As the Lord by his servant Moses, in the 17th of Deuteronomy, requires of him that shall reign over his people, that he have a copy of the law of the Lord by him, and that he read therein all the days of his life, that he may learn to fear the Lord his God, and to keep all the words of that law; so in the 13th [chapter] of that book he gives a command to put to death the false prophet, and the brother that speaks to his people to turn them away from the Lord their God; and the reasons taken from the nature of the duty, whereby he persuades unto the obedience thereof, are perpetual and no less binding unto us now, than to them of old. How strongly doth the Lord plead, in the 22d [chapter] of Deuteronomy, against toleration and false worship, and all the occasions thereof, and provocations and incitements thereto? and how severe is he about the removing and destroying all these, and in tying all his people to one way according to the rule of his word? (

God is no less concerned now for his public honor and for the protection of true religion than he ever has been. Idolatry is just as wicked and harmful now as ever. Just as we recognize the continuing role of the civil magistrate in protecting the life and property of citizens today as well as in ancient Israel, so we should recognize the continuing role of the magistrate in protecting the public honor of God and the spiritual welfare of the people. To quote again from the representatives of the Church of Scotland in 1649:

As that infinitely glorious divine Essence is one in himself most holy, most righteous, most true, so hath he given unto the children of men, one eternal, unchangeable law, according to the rule whereof they are to square their profession, and order their conversation: Therefore as his justice requires in the covenant of works that we should walk according thereto without declining to the right hand or to the left, so he in his mercy promises in the covenant of grace to give unto his people one heart and one way to fear him for ever: And in both covenants they are obliged to walk after the rule of this law. It is acknowledged by many of those with whom we have now to do, that no liberty is to be allowed unto men in the breaches of the duties of the second table, which we owe unto our neighbours, but that if a man sin against his neighbour, and disturb the peace of the common-wealth, he is to be restrained and punished: Can there any solid reason be given why it should not also be thus in regard of the duties of the first table which we owe unto God? Is not one Lord author of both? hath not conscience influence upon both? Is not the Lord's glory interested in the one as well as in the other? Doth not his image shine as brightly, and may it not be as much defaced in the one as in the other? Are the things of God less precious than the things of men, and that which concerns the soul less to be cared for than that which concerns the body? or are we more to value our own damage than the Lord's dishonour? We know that no man hath dominion over the conscience: But the Lord who made it, exercises his sovereignty therein; and he hath set a law unto the spirits of men, after the rule whereof they are to order both their judgments and affections; and hath given power to those whom he clothes with authority, which they are to exercise in these things so far as they are manifested in expressions and actions unto the dishonour of his name, and hurt and prejudice of others.

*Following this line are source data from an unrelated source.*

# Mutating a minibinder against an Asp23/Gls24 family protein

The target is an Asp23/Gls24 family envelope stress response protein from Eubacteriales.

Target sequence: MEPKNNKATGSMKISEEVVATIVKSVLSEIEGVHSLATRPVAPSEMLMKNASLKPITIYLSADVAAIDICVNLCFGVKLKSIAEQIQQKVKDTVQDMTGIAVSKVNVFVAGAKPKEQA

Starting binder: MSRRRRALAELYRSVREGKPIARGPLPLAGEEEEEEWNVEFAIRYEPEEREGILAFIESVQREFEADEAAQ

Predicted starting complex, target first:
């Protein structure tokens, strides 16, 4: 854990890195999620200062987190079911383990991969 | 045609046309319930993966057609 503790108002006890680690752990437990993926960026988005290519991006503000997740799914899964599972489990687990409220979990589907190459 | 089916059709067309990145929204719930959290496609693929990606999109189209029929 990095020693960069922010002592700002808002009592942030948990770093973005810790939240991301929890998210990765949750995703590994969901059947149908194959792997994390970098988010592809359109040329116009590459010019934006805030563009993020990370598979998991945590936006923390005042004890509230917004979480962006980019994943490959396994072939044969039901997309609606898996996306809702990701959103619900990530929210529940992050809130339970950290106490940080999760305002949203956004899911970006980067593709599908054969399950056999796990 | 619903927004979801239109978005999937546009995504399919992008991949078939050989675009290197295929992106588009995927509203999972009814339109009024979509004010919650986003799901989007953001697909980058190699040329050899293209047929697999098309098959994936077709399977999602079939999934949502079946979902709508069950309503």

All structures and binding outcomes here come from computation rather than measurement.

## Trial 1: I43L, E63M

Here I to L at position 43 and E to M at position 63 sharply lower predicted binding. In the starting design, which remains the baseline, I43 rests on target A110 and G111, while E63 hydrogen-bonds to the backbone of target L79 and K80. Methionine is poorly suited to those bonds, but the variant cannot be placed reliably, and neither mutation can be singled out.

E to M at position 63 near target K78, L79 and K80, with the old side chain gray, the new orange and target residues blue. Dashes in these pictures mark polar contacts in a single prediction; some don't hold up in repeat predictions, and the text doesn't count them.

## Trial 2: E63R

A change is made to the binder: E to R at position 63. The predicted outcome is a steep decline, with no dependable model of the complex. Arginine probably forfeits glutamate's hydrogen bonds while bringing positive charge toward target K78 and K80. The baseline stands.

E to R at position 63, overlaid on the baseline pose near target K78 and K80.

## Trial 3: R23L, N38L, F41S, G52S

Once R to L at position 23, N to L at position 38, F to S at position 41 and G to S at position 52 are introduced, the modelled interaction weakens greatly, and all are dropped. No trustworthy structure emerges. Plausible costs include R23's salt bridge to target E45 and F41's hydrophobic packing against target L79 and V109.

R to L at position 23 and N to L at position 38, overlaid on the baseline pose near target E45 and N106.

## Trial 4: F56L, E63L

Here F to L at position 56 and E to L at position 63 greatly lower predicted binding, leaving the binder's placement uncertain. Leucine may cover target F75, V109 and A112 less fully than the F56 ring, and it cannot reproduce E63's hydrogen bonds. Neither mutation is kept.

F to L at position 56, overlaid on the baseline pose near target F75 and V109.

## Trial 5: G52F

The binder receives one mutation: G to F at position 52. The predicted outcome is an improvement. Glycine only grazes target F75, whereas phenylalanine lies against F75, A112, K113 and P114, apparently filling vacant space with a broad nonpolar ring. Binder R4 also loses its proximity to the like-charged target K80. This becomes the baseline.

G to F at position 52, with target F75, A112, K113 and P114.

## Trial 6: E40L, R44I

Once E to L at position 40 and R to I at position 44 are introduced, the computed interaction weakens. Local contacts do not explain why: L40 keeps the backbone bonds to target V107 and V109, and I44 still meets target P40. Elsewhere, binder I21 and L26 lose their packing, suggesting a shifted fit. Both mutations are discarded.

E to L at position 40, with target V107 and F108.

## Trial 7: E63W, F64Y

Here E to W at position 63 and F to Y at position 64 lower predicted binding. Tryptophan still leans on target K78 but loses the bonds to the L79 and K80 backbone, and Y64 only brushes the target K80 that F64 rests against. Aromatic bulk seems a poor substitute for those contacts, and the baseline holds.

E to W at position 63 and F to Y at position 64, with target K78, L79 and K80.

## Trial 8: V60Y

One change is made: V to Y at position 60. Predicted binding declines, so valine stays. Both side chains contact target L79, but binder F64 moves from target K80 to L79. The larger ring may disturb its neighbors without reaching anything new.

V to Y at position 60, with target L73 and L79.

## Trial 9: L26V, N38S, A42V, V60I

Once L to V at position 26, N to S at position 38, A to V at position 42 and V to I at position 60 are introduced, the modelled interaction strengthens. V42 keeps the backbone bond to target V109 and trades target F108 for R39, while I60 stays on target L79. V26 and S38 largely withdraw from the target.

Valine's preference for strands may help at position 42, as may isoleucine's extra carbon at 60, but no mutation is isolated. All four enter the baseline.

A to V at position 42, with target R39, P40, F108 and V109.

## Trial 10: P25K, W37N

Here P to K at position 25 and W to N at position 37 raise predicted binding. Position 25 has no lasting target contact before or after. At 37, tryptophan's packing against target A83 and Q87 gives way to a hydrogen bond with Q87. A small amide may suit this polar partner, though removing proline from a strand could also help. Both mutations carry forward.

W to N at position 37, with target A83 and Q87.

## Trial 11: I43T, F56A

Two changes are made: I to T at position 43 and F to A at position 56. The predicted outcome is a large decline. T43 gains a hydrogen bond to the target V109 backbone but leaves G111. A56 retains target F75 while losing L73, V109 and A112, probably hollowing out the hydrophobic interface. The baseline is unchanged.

As we mentioned earlier, secularism claims to be neutral. It also claims to be tolerant and loving and accuses biblical law of being harsh and bigoted. But secularism is not neutral. Nor is it inherently more or less tolerant than any other philosophy. All societies have something in common: They all make and enforce laws according to their own beliefs and values, tolerating what their worldviews consider tolerable and not tolerating what their worldviews consider intolerable. We have seen that blasphemy (dishonoring God's name) is a civil crime according to God's law. It is not so in a secular society. Is this because the secular society is “nicer”? No, it is because a secular society, being an Agnostocracy, does not care at all about the public honor of God because it considers God to be a myth. If God is a myth, then having laws against blasphemy makes no more sense than having laws against publicly insulting the Keebler Elves. But if God is not a myth, if he is instead the Supreme Being and Creator and of infinite value, then blasphemy is a grossly wicked moral action and ought not to be tolerated. All societies become intolerant when values they see themselves bound to protect are threatened. Modern liberal secular societies generally put value on human life and private property to some degree, and so they make laws against theft and murder. The problem with the argument for having a secular society is that it asks us to accept a non-Christian foundation for determining which values the society ought to protect and how it ought to protect them. And we've already seen that since Christianity is reality, it is foolish to base our policies on false, unrealistic non-Christian beliefs and values.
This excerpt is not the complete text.